Mit der Schauspielerin Eva-Maria Hagen, Mutter von Nina Hagen, war er als junger Mann in der DDR ein Paar. Sie schrieb ihrerseits ein umfangreiches Buch über die Jahre mit ihm in "Eva und der Wolf". Später war er mit der Ärztin Christine Barg verheiratet und unter anderen mit Sibylle Havemann, der Tochter des DDR-Regimekritikers Robert Havemann, liiert.

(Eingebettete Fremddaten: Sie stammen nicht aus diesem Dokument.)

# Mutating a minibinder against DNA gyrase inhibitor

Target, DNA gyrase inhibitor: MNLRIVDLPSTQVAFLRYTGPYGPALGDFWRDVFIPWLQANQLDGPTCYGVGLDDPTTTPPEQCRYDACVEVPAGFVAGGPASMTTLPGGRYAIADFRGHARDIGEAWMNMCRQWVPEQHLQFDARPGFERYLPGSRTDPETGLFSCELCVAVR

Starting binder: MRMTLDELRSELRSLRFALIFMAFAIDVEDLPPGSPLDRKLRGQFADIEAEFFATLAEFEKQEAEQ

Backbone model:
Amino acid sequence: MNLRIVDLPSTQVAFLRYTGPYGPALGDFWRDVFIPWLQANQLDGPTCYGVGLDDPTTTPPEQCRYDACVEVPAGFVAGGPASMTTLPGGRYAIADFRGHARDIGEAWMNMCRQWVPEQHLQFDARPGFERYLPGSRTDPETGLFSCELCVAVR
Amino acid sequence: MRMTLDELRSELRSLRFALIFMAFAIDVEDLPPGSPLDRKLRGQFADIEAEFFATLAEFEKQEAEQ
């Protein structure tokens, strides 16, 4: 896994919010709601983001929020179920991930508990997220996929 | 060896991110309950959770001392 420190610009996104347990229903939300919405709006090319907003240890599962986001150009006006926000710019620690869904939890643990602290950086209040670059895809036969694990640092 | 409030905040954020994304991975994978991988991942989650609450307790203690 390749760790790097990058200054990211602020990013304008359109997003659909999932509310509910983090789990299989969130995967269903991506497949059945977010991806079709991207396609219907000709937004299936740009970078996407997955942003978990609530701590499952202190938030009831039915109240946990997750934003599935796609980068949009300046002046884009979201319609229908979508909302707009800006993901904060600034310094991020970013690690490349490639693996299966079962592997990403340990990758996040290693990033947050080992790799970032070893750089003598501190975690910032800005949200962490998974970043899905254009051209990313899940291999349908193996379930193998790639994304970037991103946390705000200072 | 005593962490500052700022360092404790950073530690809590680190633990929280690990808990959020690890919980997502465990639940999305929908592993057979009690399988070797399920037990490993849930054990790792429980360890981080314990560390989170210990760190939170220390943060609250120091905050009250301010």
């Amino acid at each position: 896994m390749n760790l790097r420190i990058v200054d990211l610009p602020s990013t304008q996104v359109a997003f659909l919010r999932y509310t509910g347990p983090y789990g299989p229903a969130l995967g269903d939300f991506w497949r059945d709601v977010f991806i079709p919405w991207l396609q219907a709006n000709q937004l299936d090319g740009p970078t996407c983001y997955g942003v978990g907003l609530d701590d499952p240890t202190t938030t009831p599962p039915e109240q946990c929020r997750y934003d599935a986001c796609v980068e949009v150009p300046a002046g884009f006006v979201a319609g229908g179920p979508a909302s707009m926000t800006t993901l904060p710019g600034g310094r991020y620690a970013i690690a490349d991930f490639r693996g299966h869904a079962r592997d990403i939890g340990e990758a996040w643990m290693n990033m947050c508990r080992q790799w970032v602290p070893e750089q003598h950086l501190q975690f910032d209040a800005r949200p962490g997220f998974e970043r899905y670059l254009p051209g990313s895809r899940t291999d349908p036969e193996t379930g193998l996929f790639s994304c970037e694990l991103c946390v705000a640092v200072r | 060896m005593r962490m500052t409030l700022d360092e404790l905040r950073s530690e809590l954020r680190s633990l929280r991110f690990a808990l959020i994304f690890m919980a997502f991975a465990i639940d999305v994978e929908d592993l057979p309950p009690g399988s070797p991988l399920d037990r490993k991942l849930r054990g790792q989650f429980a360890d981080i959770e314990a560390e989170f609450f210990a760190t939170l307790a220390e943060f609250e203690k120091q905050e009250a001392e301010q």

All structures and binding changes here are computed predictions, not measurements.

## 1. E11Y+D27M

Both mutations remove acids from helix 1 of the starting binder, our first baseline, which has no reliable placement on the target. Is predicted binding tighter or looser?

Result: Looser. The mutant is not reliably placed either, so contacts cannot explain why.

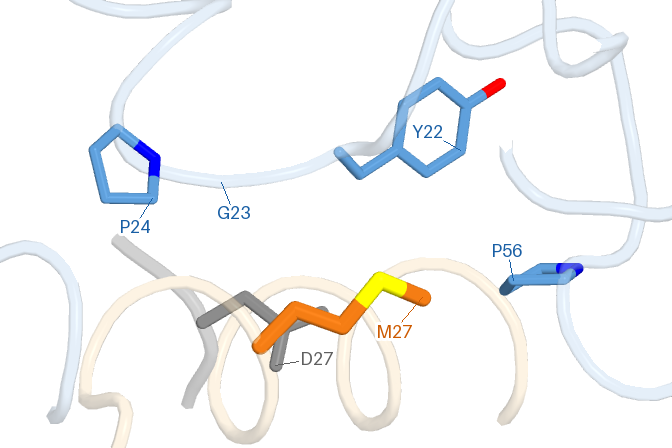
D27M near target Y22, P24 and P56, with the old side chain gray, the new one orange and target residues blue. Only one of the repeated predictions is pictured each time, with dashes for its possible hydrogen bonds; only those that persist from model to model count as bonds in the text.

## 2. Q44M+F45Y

"Die Aufgabe meines Lebens"
Kaum ein anderer Künstler steht mit seinem Leben so für die deutsche Nachkriegsgeschichte wie Wolf Biermann. 1936 in Hamburg geboren, war er der einzige Sohn von Emma und Dagobert Biermann, zwei überzeugten Kommunisten. Vater Biermann arbeitete für die Hamburger Werft Blohm & Voss und wurde wegen Sabotagevorwürfen verhaftet, als sein Sohn gerade mal drei Monate jung war. Für den Sohn hatte die Ermordung des jüdischen Vaters 1943 im KZ Auschwitz lebenslange Folgen sagte er "Im Gespräch":
"Ich sah die Aufgabe meines Lebens darin, wie meine Mutter es kindlich formulierte, meinen Vater zu rächen (...). Ich sollte wenigstens den Kommunismus aufbauen und die Menschheit retten und diesen kleinen Gefallen wollte ich meine Mutter tun. Und deswegen ging ich mit 16 Jahren nach Osten in die DDR und wunderte mich, dass mir so viele Leute entgegenkommen."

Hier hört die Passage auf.